無人探査衛星ナンバー92号機と接触し、古文書でしか知らない「オトコ」というものの存在を発見したという情報は、内部スパイや密告などでただちに敵対勢力派閥達の知る所となった。
先にも書いたが残された人類は全て女性であったため、互いに全面戦争でただでさえ少ない人類をさらに加速度的に減らす愚は侵さなかったが、それでも敵対勢力であることには変わらず、また、残念ながらここに至るまでの年月と、この最低最悪な劣悪環境により、和平や和睦といった選択をする人間は極めて少数になっていた。倫理や道徳といった観念が最初期の人類レベルにまで退化してしまったのである。
まさに強い者だけが生き残れる弱肉強食の時代に逆戻りしていたのである。それでも互いに滅ぼし合わなかったのは、先にも書いた通り残された人類が女性であったからかもしれない。
こんな絶望的な状況下にあったにも関わらず、生き残った者達は明るく強かった。
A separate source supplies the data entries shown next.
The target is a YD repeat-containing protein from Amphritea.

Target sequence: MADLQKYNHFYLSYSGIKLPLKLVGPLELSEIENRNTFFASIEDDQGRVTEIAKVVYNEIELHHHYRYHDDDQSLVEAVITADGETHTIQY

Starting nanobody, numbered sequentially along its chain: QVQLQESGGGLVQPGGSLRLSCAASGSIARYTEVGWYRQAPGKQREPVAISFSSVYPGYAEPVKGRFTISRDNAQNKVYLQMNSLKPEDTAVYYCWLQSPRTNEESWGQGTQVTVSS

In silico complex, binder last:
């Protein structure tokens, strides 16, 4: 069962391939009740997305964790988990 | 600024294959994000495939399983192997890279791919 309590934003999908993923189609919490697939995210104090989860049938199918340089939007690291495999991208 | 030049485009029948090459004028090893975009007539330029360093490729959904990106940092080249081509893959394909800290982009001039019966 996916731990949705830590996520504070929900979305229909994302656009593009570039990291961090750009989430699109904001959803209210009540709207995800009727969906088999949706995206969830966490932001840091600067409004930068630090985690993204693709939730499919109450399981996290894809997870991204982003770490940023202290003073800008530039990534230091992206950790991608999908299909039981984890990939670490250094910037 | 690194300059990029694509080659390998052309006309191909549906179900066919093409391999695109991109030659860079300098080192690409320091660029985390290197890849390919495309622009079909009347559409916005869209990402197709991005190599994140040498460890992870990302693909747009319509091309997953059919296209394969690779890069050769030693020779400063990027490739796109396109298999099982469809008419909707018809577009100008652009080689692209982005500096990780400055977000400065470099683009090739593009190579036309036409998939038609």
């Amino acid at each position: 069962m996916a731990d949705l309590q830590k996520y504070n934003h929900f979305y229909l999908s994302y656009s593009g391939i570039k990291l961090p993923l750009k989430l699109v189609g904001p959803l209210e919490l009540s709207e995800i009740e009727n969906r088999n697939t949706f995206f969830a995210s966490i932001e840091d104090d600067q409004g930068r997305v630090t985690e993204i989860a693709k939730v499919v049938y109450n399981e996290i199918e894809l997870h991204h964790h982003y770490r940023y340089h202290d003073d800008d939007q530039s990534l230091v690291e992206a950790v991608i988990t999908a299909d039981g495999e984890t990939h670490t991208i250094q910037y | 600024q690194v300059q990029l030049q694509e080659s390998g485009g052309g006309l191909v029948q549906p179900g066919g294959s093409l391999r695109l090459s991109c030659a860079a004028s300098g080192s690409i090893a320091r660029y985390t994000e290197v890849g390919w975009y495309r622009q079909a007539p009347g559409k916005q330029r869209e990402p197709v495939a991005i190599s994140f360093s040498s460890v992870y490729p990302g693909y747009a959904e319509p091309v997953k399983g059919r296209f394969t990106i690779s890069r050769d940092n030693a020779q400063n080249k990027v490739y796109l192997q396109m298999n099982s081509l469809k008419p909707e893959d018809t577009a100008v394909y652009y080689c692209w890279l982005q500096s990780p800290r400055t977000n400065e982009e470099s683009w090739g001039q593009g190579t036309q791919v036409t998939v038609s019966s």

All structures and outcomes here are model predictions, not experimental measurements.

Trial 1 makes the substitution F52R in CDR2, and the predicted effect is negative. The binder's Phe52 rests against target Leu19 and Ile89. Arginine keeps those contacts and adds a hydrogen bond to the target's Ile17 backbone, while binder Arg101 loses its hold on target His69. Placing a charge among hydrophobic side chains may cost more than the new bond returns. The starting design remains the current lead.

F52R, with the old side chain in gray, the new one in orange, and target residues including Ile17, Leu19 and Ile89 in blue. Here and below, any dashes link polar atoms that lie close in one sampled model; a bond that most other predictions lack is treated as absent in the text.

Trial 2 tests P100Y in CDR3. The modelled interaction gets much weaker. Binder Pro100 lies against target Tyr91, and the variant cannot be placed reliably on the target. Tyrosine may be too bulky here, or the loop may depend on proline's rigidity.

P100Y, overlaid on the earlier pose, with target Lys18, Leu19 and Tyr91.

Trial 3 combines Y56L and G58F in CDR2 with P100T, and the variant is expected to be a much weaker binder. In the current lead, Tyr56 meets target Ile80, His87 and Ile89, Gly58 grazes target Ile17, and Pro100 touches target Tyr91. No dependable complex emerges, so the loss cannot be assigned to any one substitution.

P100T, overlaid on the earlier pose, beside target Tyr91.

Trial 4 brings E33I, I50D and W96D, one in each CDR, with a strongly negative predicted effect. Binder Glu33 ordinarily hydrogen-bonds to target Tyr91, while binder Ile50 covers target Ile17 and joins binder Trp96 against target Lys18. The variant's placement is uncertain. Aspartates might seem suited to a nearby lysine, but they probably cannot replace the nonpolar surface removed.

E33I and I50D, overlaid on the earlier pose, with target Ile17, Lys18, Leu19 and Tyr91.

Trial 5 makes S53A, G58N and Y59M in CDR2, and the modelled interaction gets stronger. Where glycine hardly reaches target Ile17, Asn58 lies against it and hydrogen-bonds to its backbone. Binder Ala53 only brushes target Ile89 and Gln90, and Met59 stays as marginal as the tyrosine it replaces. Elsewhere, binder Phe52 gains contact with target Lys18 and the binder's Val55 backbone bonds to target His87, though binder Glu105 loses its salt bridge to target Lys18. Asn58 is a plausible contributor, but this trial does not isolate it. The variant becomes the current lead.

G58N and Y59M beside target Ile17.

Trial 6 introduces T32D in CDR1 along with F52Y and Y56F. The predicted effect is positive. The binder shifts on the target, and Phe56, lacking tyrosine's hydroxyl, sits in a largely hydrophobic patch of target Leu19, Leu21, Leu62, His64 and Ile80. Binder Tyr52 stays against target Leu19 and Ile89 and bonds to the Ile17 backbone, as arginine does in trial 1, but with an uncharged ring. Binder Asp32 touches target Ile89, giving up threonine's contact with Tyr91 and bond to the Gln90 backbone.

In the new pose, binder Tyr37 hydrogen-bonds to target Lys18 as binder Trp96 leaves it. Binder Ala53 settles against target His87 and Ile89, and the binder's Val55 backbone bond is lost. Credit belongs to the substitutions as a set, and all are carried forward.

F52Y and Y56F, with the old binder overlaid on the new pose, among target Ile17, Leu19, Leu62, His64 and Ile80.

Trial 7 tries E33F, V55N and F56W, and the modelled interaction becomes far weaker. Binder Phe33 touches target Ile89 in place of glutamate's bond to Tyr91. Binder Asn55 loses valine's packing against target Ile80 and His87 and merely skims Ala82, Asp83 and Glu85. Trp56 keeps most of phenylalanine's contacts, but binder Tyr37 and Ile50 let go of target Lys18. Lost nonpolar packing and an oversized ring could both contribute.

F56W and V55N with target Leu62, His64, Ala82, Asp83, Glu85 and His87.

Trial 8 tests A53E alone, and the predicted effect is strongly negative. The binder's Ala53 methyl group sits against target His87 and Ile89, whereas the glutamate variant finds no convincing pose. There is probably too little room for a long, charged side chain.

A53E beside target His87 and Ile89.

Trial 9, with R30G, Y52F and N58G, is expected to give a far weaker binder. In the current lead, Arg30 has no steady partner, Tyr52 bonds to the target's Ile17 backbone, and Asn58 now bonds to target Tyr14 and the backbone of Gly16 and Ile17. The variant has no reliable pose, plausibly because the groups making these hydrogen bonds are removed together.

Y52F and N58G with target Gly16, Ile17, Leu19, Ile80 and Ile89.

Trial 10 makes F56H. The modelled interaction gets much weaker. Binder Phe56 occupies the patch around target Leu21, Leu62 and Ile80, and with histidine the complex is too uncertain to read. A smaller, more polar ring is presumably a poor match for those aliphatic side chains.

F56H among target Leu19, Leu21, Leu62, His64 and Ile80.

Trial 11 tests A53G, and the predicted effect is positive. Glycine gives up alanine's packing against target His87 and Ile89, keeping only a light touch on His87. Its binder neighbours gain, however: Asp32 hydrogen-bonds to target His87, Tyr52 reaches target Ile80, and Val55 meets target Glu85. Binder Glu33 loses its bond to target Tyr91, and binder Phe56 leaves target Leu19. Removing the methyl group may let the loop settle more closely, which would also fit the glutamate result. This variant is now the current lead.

まさに弱肉強食を生き残った者達だったからかもしれないが、絶望感や悲壮感に襲われることなく、強く明るく生きていた。残念ながらその反対の資質をもった者達はこの厳しい環境下では長く生きながらえることは出来なかったのだ。
そして今回冴内達が放った無人探査衛星を鹵獲した者達はガサツで荒々しい気性の持ち主達ではあったが、強く明るく逞しい人間達なのであった。